A gap in the rock face. Hidden behind an overhang, invisible from twenty feet. The company was already moving through it, filtering fast into the dark, Thorin at the entrance directing them through with short, sharp gestures, Gandalf counting heads as each one passed.
Thorin eyes found you as you came through and something in his face shifted—fast, and only for a moment—and then you were inside and the rock closed around you and the sounds of the Wargs outside were muffled, and then distant, and then the passage turned and they were gone.
The interior of the passage was dim, the walls close, the company pressed together in the near-dark with the specific tight, urgent energy of people who were not sure, yet, whether it was over. Weapons still drawn. Breathing hard. Several of them with fresh wounds—Glóin's forearm wrapped in a makeshift bandage that had already began to soak red, Ori with a cut above his eyebrow tracking red down the side of his face, Dwalin's knuckles split open on both hands, the old, professional damage under his bracers showing the signs of someone who had been in the middle of it throughout.
Balin reached you first. His hands came to your shoulders, and his eyes moved over you with the quick, practiced assessment of someone who had done this—checked soldiers over after a fight, checked them for damage, catalogued what was salvageable and what wasn't—more times than he'd ever wanted to count.
"Are you hurt?" Flat, quick, direct. No softening of it, because there wasn't time. "Tell me where."

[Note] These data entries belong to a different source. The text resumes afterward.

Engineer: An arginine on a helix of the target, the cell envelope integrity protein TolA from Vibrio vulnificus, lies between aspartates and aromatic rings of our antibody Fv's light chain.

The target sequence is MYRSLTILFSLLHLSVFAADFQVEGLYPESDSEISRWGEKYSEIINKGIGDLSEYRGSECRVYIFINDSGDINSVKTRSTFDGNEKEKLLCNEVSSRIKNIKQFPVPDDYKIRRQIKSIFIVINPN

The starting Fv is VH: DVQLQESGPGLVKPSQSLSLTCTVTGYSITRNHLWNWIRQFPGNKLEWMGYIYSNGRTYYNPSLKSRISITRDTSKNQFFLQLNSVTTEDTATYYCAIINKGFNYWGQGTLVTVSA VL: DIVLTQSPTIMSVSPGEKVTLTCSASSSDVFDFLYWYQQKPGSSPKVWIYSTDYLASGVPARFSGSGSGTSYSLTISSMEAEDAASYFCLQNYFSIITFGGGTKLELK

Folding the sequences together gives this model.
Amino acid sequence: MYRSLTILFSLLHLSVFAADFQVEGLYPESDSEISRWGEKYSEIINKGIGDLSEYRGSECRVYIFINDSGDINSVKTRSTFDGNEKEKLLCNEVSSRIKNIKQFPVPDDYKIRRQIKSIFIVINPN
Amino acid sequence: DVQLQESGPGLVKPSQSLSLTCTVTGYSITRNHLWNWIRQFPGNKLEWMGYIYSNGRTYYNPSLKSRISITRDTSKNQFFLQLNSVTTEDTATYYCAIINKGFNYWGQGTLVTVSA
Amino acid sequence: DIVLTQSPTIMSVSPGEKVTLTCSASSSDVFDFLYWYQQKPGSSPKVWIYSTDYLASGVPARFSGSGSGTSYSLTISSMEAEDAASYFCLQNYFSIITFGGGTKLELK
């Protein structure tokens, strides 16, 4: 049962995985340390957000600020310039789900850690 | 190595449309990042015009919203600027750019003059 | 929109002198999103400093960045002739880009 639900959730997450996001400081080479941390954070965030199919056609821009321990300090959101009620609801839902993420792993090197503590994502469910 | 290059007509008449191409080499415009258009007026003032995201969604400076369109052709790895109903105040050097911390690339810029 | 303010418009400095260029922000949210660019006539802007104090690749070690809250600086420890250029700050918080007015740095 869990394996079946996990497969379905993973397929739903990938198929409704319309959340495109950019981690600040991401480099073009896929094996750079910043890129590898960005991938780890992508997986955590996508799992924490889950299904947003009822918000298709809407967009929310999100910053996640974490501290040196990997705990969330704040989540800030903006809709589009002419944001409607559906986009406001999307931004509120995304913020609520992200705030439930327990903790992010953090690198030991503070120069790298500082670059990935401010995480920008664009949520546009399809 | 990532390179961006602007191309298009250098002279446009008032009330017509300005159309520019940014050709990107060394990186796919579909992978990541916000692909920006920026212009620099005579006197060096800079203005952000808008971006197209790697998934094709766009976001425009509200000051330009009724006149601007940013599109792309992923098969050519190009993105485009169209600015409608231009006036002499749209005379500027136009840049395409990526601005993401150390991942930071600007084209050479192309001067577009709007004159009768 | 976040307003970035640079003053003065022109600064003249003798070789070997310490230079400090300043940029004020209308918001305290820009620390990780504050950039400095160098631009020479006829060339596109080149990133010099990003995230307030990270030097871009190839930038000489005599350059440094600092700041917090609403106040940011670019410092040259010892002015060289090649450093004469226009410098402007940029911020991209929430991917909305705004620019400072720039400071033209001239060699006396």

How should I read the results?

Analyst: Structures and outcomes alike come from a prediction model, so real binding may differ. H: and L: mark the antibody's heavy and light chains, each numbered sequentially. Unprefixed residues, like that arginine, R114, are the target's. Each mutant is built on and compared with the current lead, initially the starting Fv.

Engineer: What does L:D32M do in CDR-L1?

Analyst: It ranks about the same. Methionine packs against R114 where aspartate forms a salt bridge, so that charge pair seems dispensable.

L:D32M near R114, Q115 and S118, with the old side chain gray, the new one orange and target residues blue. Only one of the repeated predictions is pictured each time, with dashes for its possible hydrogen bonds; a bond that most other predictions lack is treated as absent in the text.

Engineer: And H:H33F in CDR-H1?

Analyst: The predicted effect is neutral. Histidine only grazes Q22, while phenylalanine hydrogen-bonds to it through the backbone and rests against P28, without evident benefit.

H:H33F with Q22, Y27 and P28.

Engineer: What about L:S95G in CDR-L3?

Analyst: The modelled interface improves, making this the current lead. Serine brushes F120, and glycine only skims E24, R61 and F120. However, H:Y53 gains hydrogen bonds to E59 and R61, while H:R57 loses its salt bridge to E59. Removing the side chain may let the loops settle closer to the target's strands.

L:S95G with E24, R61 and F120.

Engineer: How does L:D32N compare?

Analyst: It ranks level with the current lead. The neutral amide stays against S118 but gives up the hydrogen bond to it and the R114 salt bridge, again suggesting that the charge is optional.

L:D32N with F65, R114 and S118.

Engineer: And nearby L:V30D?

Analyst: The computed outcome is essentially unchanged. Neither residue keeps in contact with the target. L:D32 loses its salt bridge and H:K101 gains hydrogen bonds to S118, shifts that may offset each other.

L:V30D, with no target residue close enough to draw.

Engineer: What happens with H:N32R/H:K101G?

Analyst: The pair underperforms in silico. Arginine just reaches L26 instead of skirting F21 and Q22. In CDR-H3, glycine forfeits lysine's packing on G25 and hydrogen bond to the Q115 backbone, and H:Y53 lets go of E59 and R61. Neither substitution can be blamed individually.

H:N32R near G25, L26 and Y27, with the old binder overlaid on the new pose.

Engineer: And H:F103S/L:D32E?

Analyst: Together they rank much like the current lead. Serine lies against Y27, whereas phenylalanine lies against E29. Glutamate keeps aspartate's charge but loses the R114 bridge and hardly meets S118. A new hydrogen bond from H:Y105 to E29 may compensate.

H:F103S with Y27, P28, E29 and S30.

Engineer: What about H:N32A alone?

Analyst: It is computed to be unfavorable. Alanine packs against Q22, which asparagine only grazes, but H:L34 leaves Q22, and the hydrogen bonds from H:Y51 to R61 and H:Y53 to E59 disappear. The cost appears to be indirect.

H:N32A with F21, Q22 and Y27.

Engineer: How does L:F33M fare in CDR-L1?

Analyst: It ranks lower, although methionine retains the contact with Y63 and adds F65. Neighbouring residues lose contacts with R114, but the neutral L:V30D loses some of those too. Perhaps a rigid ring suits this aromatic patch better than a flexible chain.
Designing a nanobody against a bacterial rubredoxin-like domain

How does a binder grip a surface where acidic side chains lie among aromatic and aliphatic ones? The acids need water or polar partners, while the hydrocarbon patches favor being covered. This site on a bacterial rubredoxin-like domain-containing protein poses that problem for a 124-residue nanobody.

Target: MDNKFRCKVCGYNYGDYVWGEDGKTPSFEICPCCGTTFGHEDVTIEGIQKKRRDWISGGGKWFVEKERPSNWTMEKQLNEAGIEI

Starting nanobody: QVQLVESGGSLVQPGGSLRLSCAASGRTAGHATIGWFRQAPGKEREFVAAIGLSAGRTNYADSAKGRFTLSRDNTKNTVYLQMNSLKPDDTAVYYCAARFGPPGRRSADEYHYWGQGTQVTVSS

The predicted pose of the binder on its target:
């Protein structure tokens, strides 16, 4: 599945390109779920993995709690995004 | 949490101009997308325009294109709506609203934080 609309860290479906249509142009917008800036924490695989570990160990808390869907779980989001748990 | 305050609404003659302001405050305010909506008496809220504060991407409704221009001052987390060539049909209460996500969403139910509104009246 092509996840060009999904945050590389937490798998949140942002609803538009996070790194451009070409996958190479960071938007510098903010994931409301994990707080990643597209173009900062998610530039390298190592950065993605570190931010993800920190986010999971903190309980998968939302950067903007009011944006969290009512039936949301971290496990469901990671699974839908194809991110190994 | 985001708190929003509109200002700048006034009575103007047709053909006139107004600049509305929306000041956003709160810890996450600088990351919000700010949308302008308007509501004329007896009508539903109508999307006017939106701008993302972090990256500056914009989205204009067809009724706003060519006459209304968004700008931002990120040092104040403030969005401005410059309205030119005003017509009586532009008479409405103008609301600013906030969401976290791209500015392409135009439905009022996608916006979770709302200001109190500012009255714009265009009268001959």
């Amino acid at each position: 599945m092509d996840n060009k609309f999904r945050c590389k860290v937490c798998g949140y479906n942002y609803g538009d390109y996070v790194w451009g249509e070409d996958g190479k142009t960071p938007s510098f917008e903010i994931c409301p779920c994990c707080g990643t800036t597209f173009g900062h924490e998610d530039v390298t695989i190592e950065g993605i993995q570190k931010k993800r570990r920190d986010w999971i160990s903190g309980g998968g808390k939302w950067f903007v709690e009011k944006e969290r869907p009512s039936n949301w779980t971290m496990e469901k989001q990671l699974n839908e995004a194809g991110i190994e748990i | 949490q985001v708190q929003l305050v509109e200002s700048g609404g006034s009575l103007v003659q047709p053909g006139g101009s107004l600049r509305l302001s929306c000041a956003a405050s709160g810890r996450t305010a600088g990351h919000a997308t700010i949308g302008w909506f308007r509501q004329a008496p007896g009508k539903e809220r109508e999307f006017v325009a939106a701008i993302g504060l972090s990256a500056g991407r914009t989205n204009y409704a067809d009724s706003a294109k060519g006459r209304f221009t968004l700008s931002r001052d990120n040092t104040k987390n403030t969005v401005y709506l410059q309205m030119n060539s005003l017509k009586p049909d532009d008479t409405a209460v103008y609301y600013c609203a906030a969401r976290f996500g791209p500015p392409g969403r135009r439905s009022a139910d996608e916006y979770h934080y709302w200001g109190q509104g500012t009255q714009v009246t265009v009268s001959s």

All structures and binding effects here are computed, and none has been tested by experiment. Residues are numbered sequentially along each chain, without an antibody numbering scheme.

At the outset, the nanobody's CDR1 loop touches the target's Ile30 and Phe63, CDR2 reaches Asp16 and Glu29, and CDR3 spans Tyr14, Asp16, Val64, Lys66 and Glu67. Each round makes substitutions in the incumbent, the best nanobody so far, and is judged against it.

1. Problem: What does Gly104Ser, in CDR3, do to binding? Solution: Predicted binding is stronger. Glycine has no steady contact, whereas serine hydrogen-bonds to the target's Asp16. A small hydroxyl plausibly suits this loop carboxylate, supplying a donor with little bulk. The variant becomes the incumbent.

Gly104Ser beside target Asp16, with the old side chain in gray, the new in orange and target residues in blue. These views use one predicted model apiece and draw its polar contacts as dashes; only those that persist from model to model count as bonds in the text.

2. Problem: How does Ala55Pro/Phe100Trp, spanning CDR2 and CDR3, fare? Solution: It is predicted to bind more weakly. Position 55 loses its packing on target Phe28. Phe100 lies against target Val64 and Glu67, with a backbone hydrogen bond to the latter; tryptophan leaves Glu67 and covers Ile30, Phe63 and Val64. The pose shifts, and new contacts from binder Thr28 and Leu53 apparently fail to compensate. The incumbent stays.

I'm not hurt you thought, but your voice was trapped somewhere slightly behind you, refusing to come out. That's not—it's not mine your mind catalouged for you looking at the sticky blackness on your hand, mine's red.
His scan reached your hand. Stayed there. Something shifted in his face, an internal adjustment he kept from becoming external for your sake, and he said, carefully and steadily "All right. Your all right, lass, you're safe."
Thorin moved through the press of the company with the specific, controlled urgency of a man completing a head count and arriving at the last entry, when he reached you he took your arms in both hands—not gently, not with ceremony, a grip — and he looked at you, the way he looked at things that needed assessing, and his voice came out rough and immediate
"Are you hurt? Where—"
You heard the words the way you'd hear something through water. The shape of them arriving without quite connecting to meaning. You could see him—you were aware of his face, the set of his jaw, the particular tight control of someone managing urgency—but the whole of it had a quality of distance, a glass-wall thickness between you and everything happening on the other side of it.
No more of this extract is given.